*TASK TO CARRY OUT*.
Within the listing that follows, reproduce exactly the lines starting at the line with "Result: Predicted binding is" and ending at the line with "L39V near target A10, L11, C12 and G19.", inclusive, and only those. Pictures are dropped.

*SOURCE DATA*.
Content starts

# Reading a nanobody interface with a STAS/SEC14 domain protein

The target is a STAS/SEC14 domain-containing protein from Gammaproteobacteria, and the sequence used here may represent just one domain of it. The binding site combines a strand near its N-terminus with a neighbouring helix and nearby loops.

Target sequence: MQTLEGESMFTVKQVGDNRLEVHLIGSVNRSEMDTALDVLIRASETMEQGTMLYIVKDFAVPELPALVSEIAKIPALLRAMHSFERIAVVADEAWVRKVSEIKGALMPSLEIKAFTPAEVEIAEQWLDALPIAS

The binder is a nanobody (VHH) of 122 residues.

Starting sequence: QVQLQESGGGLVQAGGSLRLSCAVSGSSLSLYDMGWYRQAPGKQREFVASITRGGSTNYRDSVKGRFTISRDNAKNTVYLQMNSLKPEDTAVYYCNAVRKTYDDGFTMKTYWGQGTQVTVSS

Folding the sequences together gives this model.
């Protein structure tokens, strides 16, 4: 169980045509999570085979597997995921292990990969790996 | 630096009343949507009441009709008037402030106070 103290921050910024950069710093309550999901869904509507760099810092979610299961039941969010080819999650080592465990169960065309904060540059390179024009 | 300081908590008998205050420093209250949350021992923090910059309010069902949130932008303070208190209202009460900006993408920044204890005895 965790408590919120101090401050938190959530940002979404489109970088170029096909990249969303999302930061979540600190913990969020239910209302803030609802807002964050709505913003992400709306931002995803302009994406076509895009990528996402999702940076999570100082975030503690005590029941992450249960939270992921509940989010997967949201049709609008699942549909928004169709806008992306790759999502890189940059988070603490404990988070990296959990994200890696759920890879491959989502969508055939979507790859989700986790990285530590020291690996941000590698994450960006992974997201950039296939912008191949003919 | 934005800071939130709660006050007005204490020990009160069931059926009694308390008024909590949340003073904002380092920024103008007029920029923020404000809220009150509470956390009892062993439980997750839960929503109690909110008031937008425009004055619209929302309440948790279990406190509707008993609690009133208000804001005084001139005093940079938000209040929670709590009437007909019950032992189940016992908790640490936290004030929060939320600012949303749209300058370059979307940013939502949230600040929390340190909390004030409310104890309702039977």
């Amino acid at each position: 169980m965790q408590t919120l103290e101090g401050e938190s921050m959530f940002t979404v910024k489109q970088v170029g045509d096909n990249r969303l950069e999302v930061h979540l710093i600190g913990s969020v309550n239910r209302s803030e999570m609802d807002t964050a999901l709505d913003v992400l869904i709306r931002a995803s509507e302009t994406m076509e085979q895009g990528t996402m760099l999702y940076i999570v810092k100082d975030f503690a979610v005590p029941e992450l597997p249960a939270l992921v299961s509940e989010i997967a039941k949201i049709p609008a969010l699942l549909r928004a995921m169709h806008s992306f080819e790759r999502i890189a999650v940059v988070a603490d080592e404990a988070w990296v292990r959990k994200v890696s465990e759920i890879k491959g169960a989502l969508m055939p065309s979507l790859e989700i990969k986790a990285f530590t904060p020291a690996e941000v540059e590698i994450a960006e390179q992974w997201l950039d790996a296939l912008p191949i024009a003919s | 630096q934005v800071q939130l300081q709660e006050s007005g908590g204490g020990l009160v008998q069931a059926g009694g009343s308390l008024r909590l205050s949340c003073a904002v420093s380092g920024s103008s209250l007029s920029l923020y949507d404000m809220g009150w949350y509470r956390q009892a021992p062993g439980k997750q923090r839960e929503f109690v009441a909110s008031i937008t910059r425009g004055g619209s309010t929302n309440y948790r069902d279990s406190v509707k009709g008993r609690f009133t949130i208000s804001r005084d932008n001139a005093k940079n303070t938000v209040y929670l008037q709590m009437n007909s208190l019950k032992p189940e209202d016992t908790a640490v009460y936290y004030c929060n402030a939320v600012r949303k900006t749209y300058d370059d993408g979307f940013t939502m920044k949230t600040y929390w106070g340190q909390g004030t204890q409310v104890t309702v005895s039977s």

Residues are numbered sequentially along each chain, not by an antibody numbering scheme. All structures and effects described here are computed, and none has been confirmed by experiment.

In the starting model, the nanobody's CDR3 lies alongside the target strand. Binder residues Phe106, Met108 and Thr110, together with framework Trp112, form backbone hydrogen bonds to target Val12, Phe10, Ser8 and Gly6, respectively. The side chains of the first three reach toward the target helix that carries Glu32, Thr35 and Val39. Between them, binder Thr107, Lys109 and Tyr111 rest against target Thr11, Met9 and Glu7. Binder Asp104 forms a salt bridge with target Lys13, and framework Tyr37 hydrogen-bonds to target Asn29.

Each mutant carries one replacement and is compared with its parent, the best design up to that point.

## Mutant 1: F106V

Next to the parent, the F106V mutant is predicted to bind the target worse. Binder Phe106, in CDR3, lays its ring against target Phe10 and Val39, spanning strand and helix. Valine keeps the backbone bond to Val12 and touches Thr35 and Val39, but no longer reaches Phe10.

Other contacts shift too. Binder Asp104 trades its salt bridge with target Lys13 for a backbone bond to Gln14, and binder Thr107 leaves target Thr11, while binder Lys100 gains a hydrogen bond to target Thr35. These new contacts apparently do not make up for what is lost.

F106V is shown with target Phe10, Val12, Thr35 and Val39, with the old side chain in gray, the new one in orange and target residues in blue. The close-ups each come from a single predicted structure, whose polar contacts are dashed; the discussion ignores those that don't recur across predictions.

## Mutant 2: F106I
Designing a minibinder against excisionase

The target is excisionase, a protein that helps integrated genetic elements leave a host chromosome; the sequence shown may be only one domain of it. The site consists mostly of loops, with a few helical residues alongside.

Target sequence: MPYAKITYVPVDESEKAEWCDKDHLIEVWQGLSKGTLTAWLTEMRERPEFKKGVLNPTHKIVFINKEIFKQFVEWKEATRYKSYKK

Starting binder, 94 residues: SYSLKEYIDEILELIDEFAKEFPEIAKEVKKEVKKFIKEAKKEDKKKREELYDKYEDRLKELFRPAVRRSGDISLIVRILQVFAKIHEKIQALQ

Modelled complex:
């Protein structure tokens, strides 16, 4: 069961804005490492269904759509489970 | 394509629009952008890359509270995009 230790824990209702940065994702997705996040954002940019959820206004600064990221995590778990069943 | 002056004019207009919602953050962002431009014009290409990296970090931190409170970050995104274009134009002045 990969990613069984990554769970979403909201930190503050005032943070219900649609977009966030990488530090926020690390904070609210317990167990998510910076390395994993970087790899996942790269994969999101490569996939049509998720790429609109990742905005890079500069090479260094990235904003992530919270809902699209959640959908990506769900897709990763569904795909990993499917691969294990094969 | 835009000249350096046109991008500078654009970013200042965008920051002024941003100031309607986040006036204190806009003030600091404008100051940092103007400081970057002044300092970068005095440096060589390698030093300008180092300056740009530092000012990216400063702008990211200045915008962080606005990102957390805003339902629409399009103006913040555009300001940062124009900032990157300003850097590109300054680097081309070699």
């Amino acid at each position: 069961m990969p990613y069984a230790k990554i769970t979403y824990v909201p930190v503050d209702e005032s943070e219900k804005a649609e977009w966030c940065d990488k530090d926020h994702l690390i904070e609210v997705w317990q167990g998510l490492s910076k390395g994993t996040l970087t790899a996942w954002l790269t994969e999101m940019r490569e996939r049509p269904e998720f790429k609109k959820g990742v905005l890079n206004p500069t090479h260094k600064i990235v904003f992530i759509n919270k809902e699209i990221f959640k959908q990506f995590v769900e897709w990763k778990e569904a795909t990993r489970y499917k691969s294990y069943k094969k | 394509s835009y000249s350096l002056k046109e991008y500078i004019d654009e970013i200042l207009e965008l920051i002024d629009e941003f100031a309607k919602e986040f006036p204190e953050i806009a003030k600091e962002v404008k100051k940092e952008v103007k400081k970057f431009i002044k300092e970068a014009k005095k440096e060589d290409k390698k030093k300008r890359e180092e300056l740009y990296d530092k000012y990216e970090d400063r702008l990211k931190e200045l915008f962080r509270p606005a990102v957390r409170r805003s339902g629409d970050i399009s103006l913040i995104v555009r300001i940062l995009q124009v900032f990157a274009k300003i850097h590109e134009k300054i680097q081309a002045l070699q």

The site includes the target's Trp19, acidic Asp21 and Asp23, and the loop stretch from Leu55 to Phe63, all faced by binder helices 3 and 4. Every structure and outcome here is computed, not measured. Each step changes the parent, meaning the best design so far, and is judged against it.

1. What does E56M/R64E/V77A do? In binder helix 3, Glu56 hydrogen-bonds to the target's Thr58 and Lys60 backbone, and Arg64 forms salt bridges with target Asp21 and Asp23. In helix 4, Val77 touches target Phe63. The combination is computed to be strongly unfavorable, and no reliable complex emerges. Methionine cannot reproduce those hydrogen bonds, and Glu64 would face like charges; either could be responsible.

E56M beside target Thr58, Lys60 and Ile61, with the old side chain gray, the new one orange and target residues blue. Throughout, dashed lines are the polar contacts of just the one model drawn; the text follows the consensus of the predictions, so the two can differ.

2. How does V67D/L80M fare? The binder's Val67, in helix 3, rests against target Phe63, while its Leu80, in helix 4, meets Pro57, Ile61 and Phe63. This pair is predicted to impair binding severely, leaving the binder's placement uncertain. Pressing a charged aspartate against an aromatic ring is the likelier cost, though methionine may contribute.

Content ends
Content starts

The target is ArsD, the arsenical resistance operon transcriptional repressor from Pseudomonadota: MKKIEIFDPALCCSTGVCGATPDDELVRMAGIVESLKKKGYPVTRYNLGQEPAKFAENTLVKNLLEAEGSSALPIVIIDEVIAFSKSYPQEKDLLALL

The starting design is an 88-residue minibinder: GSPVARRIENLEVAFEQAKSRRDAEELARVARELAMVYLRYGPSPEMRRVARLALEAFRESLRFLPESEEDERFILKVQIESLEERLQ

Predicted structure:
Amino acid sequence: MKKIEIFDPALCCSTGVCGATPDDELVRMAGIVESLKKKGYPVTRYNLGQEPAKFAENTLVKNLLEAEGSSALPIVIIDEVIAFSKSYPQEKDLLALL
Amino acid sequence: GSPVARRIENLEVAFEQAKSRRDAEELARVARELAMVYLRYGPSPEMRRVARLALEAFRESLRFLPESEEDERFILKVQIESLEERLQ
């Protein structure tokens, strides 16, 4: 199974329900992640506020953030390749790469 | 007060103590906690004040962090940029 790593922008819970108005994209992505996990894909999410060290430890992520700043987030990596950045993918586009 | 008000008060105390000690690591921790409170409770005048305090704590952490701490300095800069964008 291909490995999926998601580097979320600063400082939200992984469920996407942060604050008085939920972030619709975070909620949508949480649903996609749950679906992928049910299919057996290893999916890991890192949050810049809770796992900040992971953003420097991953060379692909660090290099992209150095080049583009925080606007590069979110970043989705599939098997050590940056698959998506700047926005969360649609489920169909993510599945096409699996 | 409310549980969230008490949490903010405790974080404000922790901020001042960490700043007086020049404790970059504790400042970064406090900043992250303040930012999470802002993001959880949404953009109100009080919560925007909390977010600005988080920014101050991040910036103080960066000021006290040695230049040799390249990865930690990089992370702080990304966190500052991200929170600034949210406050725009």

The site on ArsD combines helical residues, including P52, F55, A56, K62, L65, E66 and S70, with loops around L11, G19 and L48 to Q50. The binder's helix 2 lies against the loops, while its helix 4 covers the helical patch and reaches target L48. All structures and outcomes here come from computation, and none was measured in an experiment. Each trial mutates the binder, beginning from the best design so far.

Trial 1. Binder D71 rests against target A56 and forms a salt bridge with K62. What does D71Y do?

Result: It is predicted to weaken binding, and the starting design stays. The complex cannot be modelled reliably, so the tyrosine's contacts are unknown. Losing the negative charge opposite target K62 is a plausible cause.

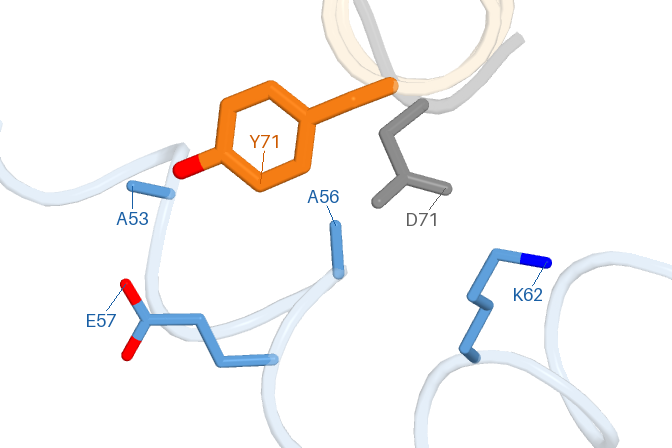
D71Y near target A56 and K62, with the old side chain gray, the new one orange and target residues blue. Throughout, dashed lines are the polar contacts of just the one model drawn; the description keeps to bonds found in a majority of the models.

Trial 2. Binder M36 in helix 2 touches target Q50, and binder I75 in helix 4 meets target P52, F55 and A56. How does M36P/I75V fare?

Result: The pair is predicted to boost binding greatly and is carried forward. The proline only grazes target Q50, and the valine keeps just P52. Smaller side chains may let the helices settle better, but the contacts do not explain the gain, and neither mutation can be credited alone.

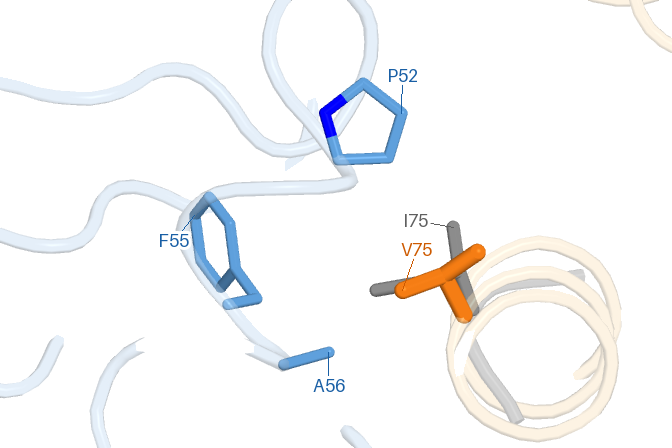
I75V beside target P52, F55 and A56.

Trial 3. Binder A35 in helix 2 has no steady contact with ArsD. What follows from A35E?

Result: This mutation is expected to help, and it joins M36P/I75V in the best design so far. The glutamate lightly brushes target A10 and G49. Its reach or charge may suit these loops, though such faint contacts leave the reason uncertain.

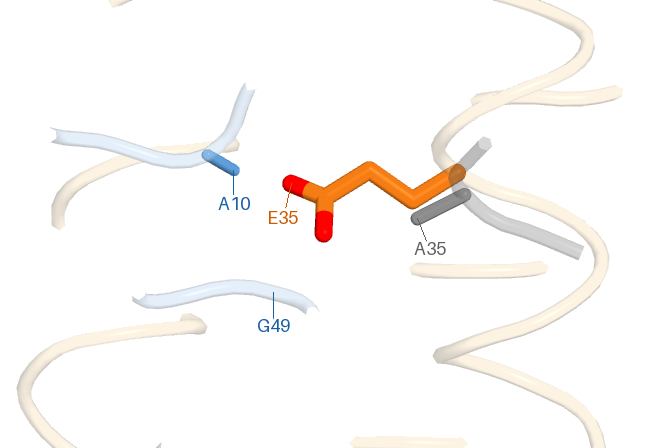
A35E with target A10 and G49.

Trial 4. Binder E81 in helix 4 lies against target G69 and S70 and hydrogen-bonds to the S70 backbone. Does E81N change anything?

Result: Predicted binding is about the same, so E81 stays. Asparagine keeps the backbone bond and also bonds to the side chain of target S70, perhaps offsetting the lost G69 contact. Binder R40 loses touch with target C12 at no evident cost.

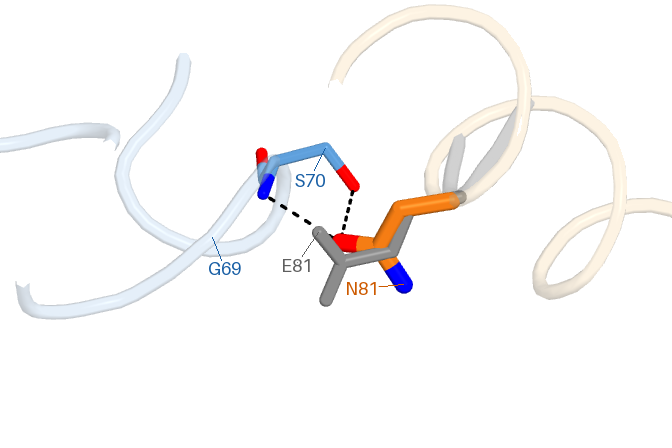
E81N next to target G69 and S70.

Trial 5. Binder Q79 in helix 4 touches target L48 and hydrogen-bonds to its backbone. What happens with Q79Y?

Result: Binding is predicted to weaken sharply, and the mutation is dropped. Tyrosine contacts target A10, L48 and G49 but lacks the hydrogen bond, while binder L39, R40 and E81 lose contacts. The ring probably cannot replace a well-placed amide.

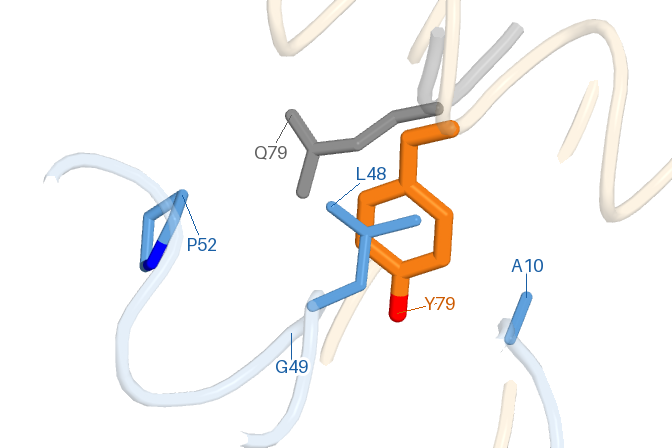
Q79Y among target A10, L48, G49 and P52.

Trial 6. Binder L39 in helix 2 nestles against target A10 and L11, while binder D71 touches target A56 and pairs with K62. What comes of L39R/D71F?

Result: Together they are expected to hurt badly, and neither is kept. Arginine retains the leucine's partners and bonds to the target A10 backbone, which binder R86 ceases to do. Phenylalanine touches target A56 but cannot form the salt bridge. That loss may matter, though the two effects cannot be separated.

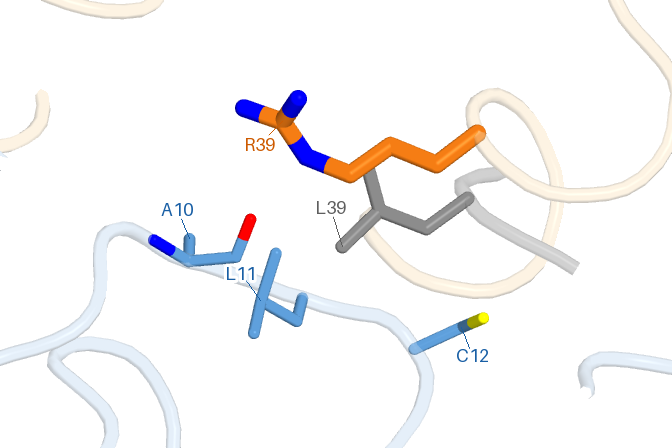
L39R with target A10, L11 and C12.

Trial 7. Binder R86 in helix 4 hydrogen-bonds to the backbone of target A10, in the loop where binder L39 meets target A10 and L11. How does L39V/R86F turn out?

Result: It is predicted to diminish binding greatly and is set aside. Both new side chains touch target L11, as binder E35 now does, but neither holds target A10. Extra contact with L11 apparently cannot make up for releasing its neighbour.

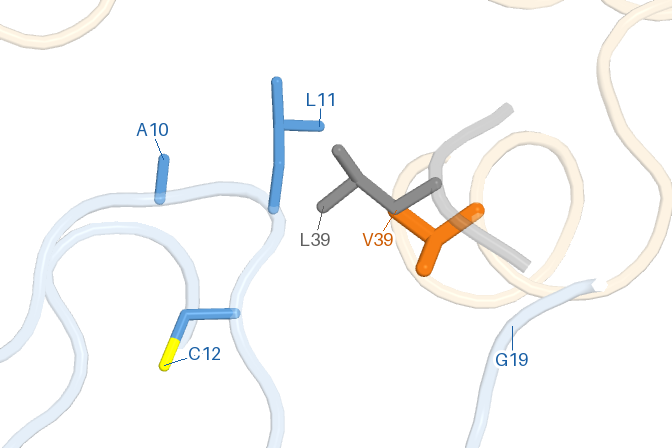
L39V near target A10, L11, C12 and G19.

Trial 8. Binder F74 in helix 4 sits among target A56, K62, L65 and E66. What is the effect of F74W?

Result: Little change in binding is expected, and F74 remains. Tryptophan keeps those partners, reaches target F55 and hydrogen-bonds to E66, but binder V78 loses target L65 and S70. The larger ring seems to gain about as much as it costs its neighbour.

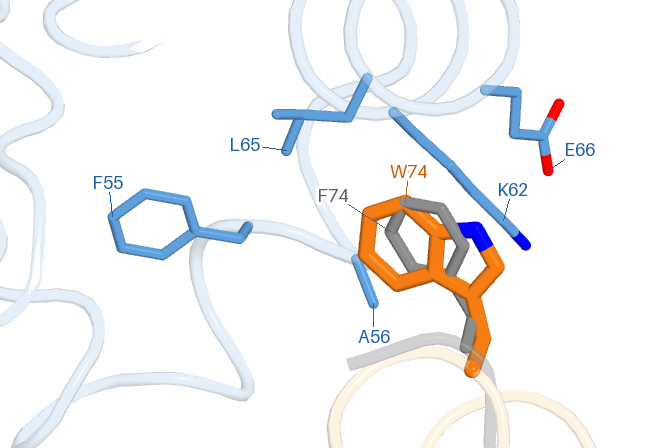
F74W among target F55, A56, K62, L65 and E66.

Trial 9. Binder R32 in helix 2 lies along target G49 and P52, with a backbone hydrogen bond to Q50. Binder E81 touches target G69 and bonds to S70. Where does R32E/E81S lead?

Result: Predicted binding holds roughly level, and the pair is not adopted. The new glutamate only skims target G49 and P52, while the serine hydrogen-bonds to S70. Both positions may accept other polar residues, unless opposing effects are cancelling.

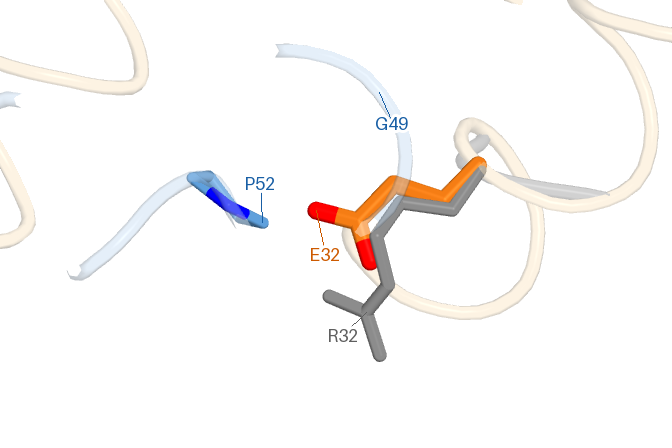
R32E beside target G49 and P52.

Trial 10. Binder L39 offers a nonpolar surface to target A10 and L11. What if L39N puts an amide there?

Content ends

*ANSWER TO THIS EXERCISE*.
Result: Predicted binding is about the same, so E81 stays. Asparagine keeps the backbone bond and also bonds to the side chain of target S70, perhaps offsetting the lost G69 contact. Binder R40 loses touch with target C12 at no evident cost.

E81N next to target G69 and S70.

Trial 5. Binder Q79 in helix 4 touches target L48 and hydrogen-bonds to its backbone. What happens with Q79Y?

Result: Binding is predicted to weaken sharply, and the mutation is dropped. Tyrosine contacts target A10, L48 and G49 but lacks the hydrogen bond, while binder L39, R40 and E81 lose contacts. The ring probably cannot replace a well-placed amide.

Q79Y among target A10, L48, G49 and P52.

Trial 6. Binder L39 in helix 2 nestles against target A10 and L11, while binder D71 touches target A56 and pairs with K62. What comes of L39R/D71F?

Result: Together they are expected to hurt badly, and neither is kept. Arginine retains the leucine's partners and bonds to the target A10 backbone, which binder R86 ceases to do. Phenylalanine touches target A56 but cannot form the salt bridge. That loss may matter, though the two effects cannot be separated.

L39R with target A10, L11 and C12.

Trial 7. Binder R86 in helix 4 hydrogen-bonds to the backbone of target A10, in the loop where binder L39 meets target A10 and L11. How does L39V/R86F turn out?

Result: It is predicted to diminish binding greatly and is set aside. Both new side chains touch target L11, as binder E35 now does, but neither holds target A10. Extra contact with L11 apparently cannot make up for releasing its neighbour.

L39V near target A10, L11, C12 and G19.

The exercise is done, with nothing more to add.